A Phase 3 Study of Revaccination in Subsequent Pregnancies With Bivalent RSV Vaccine and Duration of Protection of a Single Dose

Pregnant Participants-Cohort 1 and Cohort 2 Key Inclusion Criteria * Women aged 18 to 49 who are pregnant, between 24 and 36 weeks along, and expecting one baby without known risks for complications can participate. * Had the RSVpreF or Abrysvo vaccine during a previous pregnancy. * Had an ultrasound scan at 18 weeks or later during their current pregnancy, with no major fetal problems detected. * Based on their medical history, physical check-up, and the doctor's judgment, they are found suitable to join the study. * Agrees to let their baby take part in the study and gives their permission. * Able to sign a consent form, agreeing to follow the rules and conditions of the study. Key Exclusion Criteria * Received any approved or experimental RSV vaccine since their previous pregnancy. * Has a pre-pregnancy body mass index (BMI) over 40 kg/m2. * History of a severe bad reaction to a vaccine or a serious allergic reaction (like anaphylaxis) to any ingredient in the study vaccine or a similar vaccine. * Current pregnancy problems or issues at the time of giving consent. * Previous pregnancy issues or problems at the time of giving consent.

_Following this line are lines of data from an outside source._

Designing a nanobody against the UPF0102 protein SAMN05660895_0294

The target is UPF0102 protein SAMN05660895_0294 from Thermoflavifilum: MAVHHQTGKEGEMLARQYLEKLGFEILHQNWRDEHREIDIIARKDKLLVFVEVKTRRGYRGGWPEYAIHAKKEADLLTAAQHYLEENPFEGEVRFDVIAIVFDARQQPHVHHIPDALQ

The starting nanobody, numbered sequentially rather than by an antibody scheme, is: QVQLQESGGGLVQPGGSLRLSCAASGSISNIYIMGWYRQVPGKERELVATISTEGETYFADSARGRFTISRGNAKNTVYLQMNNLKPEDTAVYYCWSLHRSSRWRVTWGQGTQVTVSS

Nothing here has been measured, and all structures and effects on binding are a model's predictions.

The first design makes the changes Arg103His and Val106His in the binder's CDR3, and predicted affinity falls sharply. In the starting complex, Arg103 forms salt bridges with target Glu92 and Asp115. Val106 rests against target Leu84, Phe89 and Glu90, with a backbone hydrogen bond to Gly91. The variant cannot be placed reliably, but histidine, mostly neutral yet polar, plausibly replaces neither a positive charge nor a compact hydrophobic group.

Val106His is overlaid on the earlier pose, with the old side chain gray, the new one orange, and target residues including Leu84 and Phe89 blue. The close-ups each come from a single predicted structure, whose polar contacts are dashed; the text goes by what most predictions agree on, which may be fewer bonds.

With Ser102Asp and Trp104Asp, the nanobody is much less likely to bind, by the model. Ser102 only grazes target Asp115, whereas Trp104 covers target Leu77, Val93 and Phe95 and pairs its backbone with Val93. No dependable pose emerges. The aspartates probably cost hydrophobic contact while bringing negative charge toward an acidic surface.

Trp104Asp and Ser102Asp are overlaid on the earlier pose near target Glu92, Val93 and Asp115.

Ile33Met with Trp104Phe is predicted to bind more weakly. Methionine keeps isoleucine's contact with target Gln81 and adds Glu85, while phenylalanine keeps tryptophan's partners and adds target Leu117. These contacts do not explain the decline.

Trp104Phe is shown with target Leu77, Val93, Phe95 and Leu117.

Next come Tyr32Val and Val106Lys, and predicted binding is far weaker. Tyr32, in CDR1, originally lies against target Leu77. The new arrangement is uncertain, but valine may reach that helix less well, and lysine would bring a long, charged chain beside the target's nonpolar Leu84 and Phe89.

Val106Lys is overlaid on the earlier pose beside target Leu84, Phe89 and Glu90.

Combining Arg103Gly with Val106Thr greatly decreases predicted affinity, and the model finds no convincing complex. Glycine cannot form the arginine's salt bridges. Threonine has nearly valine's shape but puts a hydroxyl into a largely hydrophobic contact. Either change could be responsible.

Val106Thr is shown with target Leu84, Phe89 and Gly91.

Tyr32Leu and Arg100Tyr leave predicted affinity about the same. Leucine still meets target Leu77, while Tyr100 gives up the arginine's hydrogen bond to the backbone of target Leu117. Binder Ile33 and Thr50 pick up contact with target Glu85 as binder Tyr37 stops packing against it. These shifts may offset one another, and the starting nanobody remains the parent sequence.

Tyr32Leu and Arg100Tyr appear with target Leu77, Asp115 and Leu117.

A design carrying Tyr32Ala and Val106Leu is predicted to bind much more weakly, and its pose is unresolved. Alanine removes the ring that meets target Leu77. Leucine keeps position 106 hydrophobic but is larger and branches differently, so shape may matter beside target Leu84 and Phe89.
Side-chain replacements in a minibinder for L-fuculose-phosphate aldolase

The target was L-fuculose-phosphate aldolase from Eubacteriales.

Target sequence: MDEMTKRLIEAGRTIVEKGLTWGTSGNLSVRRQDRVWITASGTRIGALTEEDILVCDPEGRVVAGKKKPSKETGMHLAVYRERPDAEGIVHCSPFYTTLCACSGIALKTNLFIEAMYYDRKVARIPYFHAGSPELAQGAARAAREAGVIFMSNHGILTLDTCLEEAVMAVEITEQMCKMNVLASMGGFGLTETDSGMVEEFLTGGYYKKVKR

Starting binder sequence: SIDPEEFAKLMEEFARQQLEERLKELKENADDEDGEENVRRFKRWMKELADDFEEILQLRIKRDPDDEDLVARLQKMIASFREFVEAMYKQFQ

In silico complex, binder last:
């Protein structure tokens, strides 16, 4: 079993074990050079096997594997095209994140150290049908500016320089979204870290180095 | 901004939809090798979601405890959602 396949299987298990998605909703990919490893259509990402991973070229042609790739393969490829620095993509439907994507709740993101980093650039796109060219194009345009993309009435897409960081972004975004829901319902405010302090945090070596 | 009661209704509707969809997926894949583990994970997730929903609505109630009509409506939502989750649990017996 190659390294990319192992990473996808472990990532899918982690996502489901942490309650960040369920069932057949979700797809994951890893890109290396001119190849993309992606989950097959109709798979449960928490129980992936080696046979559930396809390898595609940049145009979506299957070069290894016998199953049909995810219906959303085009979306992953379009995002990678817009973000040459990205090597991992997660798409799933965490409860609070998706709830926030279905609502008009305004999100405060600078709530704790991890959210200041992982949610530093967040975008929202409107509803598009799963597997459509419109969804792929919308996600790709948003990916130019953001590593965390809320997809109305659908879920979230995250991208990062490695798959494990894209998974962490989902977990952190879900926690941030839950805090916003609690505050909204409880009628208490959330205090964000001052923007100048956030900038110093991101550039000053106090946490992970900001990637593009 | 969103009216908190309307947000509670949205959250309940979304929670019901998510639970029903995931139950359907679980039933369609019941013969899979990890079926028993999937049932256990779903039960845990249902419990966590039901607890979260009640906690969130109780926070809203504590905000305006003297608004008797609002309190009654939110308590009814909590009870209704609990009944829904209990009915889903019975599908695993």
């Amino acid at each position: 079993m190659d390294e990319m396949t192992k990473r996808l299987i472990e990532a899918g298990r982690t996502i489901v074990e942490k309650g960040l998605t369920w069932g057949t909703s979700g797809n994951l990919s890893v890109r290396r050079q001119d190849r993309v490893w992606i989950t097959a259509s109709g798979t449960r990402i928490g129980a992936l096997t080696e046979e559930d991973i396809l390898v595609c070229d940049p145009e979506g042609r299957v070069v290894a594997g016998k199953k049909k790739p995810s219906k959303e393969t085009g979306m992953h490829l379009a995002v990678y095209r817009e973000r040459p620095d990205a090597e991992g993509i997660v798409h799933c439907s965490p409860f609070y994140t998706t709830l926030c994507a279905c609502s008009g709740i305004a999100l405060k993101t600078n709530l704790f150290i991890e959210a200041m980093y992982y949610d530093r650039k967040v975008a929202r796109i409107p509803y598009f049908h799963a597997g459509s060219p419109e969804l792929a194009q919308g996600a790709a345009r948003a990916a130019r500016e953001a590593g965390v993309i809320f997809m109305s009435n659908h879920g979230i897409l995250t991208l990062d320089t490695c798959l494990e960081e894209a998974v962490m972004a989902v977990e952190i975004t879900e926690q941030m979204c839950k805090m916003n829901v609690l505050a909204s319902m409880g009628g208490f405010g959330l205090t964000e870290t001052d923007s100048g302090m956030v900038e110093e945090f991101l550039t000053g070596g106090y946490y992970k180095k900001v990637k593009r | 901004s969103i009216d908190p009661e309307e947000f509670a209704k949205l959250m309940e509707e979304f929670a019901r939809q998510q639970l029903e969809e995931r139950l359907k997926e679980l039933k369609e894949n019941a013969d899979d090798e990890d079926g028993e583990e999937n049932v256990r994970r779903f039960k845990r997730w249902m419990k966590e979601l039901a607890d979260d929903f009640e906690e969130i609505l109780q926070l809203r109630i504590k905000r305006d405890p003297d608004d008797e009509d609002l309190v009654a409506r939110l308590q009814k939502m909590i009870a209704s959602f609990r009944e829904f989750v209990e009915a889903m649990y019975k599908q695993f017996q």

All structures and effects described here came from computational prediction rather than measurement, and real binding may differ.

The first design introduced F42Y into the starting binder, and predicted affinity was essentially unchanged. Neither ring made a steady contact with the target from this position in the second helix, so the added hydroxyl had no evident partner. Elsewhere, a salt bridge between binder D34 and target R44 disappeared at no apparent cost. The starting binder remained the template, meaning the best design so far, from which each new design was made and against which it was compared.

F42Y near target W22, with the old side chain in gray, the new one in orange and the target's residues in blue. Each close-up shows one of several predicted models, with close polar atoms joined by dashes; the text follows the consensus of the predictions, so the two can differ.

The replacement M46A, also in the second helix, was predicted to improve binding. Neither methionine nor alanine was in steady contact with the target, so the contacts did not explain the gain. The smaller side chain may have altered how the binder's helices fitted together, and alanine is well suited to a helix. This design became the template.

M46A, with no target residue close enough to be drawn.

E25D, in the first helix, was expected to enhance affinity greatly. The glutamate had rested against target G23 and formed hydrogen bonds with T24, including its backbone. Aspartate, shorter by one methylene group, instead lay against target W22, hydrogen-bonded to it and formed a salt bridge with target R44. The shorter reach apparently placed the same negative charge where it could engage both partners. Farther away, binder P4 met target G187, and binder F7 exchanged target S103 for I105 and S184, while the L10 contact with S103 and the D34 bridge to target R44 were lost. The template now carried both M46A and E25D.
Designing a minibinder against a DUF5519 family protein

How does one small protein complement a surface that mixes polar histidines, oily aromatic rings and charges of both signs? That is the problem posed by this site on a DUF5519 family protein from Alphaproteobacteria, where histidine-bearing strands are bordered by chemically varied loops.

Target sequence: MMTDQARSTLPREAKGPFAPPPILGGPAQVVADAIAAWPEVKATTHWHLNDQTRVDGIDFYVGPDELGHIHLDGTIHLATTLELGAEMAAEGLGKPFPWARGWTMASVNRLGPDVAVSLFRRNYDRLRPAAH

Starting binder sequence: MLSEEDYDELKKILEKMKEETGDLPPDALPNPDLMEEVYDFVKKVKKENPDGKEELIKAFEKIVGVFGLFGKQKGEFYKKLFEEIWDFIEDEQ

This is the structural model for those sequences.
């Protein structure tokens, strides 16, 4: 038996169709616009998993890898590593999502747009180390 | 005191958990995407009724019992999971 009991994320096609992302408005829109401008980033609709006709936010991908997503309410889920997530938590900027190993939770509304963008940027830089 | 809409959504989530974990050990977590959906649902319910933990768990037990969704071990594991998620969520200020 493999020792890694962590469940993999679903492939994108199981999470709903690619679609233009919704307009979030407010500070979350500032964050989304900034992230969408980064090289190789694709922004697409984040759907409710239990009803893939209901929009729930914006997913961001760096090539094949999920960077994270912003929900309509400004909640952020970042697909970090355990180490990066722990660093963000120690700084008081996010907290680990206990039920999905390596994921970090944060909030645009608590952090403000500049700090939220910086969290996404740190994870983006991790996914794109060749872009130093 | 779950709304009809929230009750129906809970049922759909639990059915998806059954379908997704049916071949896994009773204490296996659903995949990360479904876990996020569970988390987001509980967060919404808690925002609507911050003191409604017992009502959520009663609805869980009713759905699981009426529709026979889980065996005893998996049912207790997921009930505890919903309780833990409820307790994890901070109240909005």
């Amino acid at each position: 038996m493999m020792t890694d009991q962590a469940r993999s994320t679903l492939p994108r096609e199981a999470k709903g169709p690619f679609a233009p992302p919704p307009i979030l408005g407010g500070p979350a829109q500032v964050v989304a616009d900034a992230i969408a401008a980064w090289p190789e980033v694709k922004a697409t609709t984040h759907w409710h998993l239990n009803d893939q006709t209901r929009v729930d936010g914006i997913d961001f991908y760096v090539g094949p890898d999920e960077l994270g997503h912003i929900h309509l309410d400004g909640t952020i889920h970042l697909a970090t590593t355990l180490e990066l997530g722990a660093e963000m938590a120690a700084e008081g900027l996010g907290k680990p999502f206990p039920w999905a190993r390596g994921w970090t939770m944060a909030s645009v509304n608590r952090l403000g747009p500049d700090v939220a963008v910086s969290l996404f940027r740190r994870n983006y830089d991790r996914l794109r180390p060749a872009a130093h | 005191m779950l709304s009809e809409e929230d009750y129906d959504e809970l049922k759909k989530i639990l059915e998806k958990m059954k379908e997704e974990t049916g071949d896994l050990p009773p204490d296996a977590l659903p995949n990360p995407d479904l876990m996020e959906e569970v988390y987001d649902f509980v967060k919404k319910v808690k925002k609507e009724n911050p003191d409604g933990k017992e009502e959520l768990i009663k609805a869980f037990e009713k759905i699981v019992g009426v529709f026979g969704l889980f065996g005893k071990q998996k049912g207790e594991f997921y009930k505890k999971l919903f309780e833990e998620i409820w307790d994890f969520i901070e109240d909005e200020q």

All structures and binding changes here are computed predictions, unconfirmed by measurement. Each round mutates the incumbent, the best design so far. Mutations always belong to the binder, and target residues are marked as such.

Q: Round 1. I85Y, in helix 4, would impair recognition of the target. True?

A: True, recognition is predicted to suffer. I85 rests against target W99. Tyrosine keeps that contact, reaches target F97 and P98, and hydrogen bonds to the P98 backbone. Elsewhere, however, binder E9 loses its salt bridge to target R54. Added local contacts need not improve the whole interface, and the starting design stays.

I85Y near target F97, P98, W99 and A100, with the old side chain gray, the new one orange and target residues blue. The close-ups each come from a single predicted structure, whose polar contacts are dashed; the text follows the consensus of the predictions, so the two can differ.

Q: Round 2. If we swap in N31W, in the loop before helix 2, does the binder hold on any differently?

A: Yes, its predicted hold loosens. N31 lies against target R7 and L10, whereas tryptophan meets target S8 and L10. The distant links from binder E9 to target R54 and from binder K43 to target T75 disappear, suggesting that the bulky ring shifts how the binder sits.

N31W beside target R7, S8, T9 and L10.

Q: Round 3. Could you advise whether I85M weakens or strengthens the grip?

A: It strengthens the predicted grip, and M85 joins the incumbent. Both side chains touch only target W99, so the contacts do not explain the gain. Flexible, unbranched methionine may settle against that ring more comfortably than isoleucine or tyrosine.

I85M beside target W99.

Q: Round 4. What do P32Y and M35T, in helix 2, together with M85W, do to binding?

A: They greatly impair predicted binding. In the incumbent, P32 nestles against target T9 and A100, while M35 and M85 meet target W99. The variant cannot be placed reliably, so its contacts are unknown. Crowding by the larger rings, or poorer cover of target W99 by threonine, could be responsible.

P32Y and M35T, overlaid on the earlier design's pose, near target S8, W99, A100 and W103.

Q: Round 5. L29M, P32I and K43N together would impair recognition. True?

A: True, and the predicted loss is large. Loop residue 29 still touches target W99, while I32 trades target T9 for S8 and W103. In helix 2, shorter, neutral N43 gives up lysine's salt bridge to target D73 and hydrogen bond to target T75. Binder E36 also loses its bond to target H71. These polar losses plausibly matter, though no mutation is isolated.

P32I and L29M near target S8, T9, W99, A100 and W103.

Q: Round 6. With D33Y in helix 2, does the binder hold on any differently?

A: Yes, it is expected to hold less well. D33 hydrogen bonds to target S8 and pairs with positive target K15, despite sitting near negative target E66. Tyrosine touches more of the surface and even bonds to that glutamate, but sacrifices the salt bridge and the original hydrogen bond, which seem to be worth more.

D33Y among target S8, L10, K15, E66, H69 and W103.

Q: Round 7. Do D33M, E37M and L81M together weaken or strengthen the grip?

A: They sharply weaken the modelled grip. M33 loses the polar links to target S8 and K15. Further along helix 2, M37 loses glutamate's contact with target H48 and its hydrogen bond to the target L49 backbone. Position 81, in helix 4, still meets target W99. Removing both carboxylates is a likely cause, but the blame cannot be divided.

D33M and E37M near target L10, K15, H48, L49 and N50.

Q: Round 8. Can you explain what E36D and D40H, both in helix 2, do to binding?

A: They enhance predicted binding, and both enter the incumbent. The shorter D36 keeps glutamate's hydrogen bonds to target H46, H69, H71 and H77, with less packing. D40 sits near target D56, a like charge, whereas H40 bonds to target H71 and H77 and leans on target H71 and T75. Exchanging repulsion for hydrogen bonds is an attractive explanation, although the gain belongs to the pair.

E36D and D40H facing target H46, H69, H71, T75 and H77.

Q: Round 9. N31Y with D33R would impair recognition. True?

Infant Participants * Proof that the parent(s) or legal guardian(s) has signed and dated a consent form. * Parent(s) or legal guardian(s) must agree to attend scheduled visits and follow the study plan, including laboratory tests and other procedures. Nonpregnant Participants-Cohort 3 Key Inclusion Criteria * Have already received one dose of the RSVpreF vaccine during their previous pregnancy as part of the Pfizer clinical trial, and the results from that time can be used for this study. * Able to sign a consent form, agreeing to follow the rules and requirements of the study. Key Exclusion Criteria * Received any approved or experimental RSV vaccine after participating in the Pfizer clinical trial. * Taking part in other studies with new drugs within 28 days before giving consent or during the study period.